[[ GIVEN RECORDS, beginning ]]

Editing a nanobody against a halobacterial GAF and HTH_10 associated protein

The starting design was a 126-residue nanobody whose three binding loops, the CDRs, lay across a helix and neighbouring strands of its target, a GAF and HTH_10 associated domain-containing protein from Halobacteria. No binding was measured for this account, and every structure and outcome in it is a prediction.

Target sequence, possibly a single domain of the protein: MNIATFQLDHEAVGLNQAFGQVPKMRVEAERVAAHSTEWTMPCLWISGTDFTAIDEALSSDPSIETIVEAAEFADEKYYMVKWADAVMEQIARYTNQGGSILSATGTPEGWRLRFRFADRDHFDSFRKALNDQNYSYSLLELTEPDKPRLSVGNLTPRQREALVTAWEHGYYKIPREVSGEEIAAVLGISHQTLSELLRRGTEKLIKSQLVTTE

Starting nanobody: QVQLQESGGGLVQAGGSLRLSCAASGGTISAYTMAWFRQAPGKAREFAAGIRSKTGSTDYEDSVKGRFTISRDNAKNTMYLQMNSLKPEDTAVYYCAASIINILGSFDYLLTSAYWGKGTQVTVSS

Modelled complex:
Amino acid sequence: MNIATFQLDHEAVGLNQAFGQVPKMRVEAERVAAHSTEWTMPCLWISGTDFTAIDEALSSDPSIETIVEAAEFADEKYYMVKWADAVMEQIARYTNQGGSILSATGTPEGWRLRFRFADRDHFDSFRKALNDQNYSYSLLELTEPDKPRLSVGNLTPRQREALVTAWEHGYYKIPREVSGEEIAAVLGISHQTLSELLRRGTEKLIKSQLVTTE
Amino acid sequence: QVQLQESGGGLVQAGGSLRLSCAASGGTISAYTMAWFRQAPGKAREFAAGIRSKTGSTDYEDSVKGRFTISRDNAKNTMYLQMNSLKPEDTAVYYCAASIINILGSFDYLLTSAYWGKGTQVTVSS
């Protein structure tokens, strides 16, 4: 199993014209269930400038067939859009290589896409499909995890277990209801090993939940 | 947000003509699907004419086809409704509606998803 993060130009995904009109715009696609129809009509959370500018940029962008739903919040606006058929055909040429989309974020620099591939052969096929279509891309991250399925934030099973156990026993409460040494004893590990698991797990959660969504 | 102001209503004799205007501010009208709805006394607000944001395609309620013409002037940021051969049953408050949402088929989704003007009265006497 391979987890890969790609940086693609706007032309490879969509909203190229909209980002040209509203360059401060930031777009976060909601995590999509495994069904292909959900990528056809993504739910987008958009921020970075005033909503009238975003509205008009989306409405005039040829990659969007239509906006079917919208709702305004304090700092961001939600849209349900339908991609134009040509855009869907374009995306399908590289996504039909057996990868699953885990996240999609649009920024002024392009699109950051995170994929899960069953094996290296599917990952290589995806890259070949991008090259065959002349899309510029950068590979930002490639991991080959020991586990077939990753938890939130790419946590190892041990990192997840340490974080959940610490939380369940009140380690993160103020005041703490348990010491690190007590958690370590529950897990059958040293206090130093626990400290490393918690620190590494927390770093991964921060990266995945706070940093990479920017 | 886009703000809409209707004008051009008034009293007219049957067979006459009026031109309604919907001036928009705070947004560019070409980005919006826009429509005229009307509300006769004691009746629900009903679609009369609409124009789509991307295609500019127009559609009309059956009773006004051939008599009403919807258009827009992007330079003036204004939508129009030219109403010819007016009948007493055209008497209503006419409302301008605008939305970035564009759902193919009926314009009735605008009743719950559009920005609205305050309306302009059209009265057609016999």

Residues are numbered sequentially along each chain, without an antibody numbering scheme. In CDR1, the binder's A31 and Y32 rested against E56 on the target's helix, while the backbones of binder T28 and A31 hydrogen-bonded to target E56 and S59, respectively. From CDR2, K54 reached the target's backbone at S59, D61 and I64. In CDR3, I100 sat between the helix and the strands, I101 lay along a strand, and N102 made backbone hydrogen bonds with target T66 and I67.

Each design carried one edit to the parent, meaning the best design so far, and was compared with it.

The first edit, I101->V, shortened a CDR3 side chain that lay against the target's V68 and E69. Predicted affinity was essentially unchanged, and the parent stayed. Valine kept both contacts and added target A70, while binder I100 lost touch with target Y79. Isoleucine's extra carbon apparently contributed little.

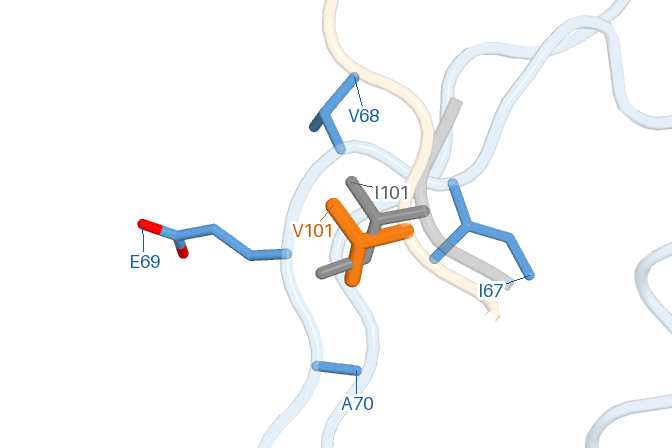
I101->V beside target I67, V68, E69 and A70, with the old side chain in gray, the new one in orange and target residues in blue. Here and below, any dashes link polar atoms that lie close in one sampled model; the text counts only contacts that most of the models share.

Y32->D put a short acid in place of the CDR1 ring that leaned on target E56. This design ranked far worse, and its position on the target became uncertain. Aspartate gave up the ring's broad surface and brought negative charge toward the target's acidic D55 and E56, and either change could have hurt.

[[ GIVEN RECORDS, end ]]

-- TASK PROMPT --
Could the data above be returned in full, exactly, with every image left out?

-- ANSWER BOX --
Editing a nanobody against a halobacterial GAF and HTH_10 associated protein

The starting design was a 126-residue nanobody whose three binding loops, the CDRs, lay across a helix and neighbouring strands of its target, a GAF and HTH_10 associated domain-containing protein from Halobacteria. No binding was measured for this account, and every structure and outcome in it is a prediction.

Target sequence, possibly a single domain of the protein: MNIATFQLDHEAVGLNQAFGQVPKMRVEAERVAAHSTEWTMPCLWISGTDFTAIDEALSSDPSIETIVEAAEFADEKYYMVKWADAVMEQIARYTNQGGSILSATGTPEGWRLRFRFADRDHFDSFRKALNDQNYSYSLLELTEPDKPRLSVGNLTPRQREALVTAWEHGYYKIPREVSGEEIAAVLGISHQTLSELLRRGTEKLIKSQLVTTE

Starting nanobody: QVQLQESGGGLVQAGGSLRLSCAASGGTISAYTMAWFRQAPGKAREFAAGIRSKTGSTDYEDSVKGRFTISRDNAKNTMYLQMNSLKPEDTAVYYCAASIINILGSFDYLLTSAYWGKGTQVTVSS

Modelled complex:
Amino acid sequence: MNIATFQLDHEAVGLNQAFGQVPKMRVEAERVAAHSTEWTMPCLWISGTDFTAIDEALSSDPSIETIVEAAEFADEKYYMVKWADAVMEQIARYTNQGGSILSATGTPEGWRLRFRFADRDHFDSFRKALNDQNYSYSLLELTEPDKPRLSVGNLTPRQREALVTAWEHGYYKIPREVSGEEIAAVLGISHQTLSELLRRGTEKLIKSQLVTTE
Amino acid sequence: QVQLQESGGGLVQAGGSLRLSCAASGGTISAYTMAWFRQAPGKAREFAAGIRSKTGSTDYEDSVKGRFTISRDNAKNTMYLQMNSLKPEDTAVYYCAASIINILGSFDYLLTSAYWGKGTQVTVSS
């Protein structure tokens, strides 16, 4: 199993014209269930400038067939859009290589896409499909995890277990209801090993939940 | 947000003509699907004419086809409704509606998803 993060130009995904009109715009696609129809009509959370500018940029962008739903919040606006058929055909040429989309974020620099591939052969096929279509891309991250399925934030099973156990026993409460040494004893590990698991797990959660969504 | 102001209503004799205007501010009208709805006394607000944001395609309620013409002037940021051969049953408050949402088929989704003007009265006497 391979987890890969790609940086693609706007032309490879969509909203190229909209980002040209509203360059401060930031777009976060909601995590999509495994069904292909959900990528056809993504739910987008958009921020970075005033909503009238975003509205008009989306409405005039040829990659969007239509906006079917919208709702305004304090700092961001939600849209349900339908991609134009040509855009869907374009995306399908590289996504039909057996990868699953885990996240999609649009920024002024392009699109950051995170994929899960069953094996290296599917990952290589995806890259070949991008090259065959002349899309510029950068590979930002490639991991080959020991586990077939990753938890939130790419946590190892041990990192997840340490974080959940610490939380369940009140380690993160103020005041703490348990010491690190007590958690370590529950897990059958040293206090130093626990400290490393918690620190590494927390770093991964921060990266995945706070940093990479920017 | 886009703000809409209707004008051009008034009293007219049957067979006459009026031109309604919907001036928009705070947004560019070409980005919006826009429509005229009307509300006769004691009746629900009903679609009369609409124009789509991307295609500019127009559609009309059956009773006004051939008599009403919807258009827009992007330079003036204004939508129009030219109403010819007016009948007493055209008497209503006419409302301008605008939305970035564009759902193919009926314009009735605008009743719950559009920005609205305050309306302009059209009265057609016999």

Residues are numbered sequentially along each chain, without an antibody numbering scheme. In CDR1, the binder's A31 and Y32 rested against E56 on the target's helix, while the backbones of binder T28 and A31 hydrogen-bonded to target E56 and S59, respectively. From CDR2, K54 reached the target's backbone at S59, D61 and I64. In CDR3, I100 sat between the helix and the strands, I101 lay along a strand, and N102 made backbone hydrogen bonds with target T66 and I67.

Each design carried one edit to the parent, meaning the best design so far, and was compared with it.

The first edit, I101->V, shortened a CDR3 side chain that lay against the target's V68 and E69. Predicted affinity was essentially unchanged, and the parent stayed. Valine kept both contacts and added target A70, while binder I100 lost touch with target Y79. Isoleucine's extra carbon apparently contributed little.

I101->V beside target I67, V68, E69 and A70, with the old side chain in gray, the new one in orange and target residues in blue. Here and below, any dashes link polar atoms that lie close in one sampled model; the text counts only contacts that most of the models share.

Y32->D put a short acid in place of the CDR1 ring that leaned on target E56. This design ranked far worse, and its position on the target became uncertain. Aspartate gave up the ring's broad surface and brought negative charge toward the target's acidic D55 and E56, and either change could have hurt.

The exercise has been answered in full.